**DATA**.
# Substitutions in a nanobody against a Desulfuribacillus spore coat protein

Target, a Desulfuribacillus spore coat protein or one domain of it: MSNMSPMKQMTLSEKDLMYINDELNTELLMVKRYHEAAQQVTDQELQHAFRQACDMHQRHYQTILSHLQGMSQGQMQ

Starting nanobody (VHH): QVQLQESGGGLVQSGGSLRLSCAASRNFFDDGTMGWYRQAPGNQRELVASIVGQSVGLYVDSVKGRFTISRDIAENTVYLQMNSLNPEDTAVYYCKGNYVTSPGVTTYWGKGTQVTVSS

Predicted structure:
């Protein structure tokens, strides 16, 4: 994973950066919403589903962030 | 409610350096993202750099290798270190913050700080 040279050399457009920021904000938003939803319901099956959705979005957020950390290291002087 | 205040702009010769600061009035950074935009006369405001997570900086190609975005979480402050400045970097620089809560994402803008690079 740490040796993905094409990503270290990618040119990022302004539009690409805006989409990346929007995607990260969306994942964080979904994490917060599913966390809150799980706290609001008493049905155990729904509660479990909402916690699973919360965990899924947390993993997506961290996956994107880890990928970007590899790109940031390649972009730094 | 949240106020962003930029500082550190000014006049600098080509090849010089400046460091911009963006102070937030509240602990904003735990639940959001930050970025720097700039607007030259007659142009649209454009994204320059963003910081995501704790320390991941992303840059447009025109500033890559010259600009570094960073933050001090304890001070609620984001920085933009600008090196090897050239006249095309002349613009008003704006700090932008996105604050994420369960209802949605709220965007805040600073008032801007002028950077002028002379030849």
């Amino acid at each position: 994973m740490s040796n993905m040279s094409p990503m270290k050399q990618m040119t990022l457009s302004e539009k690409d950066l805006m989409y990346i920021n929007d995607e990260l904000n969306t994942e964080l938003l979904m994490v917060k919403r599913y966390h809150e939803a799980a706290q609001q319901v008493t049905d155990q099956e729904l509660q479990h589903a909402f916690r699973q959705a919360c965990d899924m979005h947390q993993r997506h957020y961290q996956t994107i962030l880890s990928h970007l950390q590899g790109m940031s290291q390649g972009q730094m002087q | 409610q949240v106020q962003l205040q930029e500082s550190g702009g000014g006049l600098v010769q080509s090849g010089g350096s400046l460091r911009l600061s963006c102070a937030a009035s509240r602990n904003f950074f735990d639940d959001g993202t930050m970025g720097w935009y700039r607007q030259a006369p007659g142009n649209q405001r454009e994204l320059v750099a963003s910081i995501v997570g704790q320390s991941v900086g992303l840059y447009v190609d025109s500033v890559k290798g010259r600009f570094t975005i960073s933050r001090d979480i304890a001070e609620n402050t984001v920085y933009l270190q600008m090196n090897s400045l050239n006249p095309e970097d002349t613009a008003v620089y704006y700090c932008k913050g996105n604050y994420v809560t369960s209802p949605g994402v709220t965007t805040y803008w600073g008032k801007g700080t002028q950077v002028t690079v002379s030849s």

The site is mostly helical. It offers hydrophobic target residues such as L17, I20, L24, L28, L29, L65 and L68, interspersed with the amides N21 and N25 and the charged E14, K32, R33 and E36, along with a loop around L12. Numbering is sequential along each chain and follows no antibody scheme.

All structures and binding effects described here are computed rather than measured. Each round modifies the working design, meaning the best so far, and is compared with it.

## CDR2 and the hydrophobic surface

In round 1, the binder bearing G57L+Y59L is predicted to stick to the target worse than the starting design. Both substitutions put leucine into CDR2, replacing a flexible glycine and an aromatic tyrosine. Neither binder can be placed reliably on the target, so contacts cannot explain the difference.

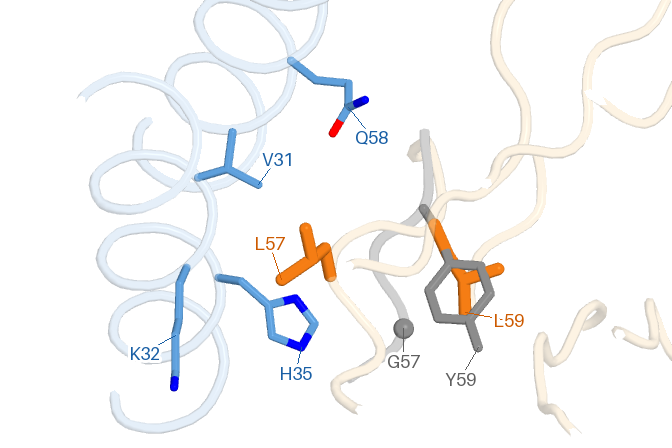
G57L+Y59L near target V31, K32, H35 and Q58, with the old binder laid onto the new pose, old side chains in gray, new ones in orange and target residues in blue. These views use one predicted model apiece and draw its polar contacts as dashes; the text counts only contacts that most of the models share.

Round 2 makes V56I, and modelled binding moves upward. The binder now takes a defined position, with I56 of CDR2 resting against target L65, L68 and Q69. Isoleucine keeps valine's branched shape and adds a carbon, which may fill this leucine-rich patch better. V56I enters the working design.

* * *

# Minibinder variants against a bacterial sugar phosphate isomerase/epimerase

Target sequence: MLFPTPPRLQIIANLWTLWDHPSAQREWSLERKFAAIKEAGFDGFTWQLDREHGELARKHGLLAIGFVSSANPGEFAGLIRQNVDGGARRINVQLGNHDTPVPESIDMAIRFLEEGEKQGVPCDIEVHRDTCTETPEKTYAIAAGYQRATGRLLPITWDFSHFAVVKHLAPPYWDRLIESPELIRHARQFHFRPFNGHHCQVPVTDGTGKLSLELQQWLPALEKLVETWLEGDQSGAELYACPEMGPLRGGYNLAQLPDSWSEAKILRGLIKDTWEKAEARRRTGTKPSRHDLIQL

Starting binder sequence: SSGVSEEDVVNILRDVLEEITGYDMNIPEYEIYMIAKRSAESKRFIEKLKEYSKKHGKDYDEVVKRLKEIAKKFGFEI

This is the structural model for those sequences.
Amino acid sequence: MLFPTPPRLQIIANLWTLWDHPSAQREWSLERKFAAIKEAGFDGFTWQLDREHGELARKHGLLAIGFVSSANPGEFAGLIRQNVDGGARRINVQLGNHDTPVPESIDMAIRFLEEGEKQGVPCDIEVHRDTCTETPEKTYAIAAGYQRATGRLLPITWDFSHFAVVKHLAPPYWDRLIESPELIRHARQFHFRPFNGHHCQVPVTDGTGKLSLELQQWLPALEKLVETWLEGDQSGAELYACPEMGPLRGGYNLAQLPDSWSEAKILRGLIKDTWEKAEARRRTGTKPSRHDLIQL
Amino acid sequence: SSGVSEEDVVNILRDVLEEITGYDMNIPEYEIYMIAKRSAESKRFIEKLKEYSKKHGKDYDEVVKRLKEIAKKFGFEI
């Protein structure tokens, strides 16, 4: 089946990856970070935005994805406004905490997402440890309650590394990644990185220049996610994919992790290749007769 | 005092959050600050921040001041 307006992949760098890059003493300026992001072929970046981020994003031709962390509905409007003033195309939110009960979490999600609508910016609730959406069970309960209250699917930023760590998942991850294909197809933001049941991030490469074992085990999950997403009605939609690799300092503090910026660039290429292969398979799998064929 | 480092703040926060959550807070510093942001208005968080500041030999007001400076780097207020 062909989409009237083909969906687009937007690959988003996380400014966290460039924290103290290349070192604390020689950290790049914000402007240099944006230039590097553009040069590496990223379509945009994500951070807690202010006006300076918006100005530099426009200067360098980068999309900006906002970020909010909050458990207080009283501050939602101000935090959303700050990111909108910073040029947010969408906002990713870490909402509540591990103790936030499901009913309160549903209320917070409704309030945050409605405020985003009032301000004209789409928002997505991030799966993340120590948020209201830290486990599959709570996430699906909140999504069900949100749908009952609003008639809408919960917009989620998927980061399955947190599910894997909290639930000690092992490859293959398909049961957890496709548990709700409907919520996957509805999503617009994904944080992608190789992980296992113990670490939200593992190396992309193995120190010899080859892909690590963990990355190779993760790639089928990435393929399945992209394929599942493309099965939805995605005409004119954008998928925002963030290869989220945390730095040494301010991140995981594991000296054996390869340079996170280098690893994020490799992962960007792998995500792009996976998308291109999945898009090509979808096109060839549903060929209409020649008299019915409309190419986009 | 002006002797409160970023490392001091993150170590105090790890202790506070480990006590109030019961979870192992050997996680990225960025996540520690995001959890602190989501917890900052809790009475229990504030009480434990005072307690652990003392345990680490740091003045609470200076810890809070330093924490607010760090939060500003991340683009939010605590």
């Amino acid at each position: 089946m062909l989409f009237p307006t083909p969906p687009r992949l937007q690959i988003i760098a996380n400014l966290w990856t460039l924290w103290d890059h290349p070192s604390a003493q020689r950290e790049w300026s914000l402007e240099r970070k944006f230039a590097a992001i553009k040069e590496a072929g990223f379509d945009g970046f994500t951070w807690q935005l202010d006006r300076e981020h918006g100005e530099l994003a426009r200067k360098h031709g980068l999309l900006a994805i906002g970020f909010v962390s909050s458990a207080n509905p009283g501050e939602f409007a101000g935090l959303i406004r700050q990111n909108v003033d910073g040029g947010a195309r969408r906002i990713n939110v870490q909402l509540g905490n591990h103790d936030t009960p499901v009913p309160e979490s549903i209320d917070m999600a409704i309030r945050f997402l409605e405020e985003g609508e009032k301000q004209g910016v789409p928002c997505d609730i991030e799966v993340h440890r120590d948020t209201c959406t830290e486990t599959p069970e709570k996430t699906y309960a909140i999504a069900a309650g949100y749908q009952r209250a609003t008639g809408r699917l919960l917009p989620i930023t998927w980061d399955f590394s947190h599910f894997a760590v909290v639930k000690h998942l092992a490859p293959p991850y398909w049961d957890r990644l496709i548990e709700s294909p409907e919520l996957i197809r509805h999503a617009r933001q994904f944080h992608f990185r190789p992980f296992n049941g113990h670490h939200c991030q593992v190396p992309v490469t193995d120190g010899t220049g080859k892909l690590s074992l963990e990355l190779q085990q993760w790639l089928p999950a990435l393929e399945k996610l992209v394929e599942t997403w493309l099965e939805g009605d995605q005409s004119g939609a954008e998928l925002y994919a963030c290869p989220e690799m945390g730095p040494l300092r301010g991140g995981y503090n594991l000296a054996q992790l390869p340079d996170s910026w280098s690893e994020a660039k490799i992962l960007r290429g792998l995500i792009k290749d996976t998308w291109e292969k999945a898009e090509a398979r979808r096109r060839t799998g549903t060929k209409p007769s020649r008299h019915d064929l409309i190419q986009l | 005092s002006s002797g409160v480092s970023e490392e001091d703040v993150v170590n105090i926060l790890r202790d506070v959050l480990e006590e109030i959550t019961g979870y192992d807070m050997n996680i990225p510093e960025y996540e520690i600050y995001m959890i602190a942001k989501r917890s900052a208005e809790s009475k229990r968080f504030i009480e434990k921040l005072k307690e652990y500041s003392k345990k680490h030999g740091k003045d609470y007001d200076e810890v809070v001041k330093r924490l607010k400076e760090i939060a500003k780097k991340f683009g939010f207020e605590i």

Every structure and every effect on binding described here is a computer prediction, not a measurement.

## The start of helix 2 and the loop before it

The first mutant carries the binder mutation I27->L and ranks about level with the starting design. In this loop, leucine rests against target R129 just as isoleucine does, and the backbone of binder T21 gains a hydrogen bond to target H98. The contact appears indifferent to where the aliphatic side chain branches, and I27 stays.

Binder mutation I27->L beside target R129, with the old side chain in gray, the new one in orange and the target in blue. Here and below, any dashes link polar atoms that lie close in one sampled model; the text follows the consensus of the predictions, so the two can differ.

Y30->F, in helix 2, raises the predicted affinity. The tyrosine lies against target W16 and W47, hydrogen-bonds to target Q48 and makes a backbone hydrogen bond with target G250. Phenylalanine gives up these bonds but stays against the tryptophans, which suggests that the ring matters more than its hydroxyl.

==

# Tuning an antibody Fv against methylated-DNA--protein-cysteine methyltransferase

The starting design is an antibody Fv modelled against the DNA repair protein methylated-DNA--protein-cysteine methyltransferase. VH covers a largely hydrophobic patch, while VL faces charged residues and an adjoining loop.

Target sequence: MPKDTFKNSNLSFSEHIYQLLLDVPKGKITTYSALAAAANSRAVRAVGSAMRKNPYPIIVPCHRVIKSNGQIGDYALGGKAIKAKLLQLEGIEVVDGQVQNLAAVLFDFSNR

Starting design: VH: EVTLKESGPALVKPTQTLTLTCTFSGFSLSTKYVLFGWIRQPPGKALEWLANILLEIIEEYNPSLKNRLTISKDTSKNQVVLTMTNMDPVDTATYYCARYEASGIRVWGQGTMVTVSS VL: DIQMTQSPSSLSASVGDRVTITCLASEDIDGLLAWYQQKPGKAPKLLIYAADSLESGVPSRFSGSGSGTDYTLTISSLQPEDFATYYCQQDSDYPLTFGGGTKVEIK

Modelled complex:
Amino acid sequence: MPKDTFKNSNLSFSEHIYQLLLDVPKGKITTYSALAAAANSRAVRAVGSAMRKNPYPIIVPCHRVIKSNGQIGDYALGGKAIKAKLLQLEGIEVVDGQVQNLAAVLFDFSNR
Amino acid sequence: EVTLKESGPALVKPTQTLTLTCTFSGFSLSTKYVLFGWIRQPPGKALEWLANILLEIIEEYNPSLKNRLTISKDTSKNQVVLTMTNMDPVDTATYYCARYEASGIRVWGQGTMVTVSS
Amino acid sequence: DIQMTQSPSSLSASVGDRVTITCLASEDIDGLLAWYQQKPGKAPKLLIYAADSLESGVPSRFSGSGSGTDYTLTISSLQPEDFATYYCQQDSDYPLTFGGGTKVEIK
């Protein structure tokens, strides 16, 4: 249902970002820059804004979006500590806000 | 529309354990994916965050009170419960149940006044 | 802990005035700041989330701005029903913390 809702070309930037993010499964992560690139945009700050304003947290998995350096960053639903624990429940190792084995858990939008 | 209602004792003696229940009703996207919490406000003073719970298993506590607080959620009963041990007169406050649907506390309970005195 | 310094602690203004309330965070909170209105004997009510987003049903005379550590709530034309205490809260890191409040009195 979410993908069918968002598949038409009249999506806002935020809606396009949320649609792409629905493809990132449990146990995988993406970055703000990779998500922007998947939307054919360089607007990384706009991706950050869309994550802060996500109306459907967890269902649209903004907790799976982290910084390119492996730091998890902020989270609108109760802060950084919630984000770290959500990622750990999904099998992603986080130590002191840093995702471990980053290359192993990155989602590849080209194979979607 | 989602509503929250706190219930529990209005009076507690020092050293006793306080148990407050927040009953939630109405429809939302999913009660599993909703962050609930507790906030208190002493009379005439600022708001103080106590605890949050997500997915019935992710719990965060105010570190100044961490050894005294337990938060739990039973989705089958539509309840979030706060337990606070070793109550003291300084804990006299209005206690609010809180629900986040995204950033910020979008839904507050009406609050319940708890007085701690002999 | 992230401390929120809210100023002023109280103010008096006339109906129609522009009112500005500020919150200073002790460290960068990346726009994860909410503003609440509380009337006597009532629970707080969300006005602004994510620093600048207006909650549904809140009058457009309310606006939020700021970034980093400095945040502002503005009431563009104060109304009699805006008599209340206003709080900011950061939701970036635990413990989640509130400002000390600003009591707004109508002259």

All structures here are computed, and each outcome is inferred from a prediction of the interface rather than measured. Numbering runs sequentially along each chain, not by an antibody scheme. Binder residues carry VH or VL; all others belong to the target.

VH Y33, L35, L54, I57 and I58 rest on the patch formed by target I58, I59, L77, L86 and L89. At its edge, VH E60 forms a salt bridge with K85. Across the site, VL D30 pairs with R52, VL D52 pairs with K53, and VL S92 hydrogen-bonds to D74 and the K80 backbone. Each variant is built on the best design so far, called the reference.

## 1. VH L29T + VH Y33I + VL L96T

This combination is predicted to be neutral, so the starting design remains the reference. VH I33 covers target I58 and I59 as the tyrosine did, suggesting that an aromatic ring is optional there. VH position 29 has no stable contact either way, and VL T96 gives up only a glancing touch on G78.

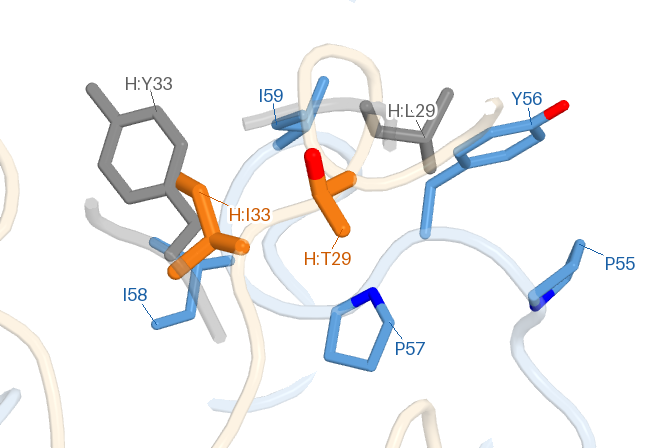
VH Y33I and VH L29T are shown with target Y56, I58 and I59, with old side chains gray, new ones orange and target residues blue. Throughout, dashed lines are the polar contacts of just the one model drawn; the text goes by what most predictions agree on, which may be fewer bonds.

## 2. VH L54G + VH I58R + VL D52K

**TASK DETAILS**. Report how many lines in the data above contain "described", without any other words.

**ANSWER SECTION**. 2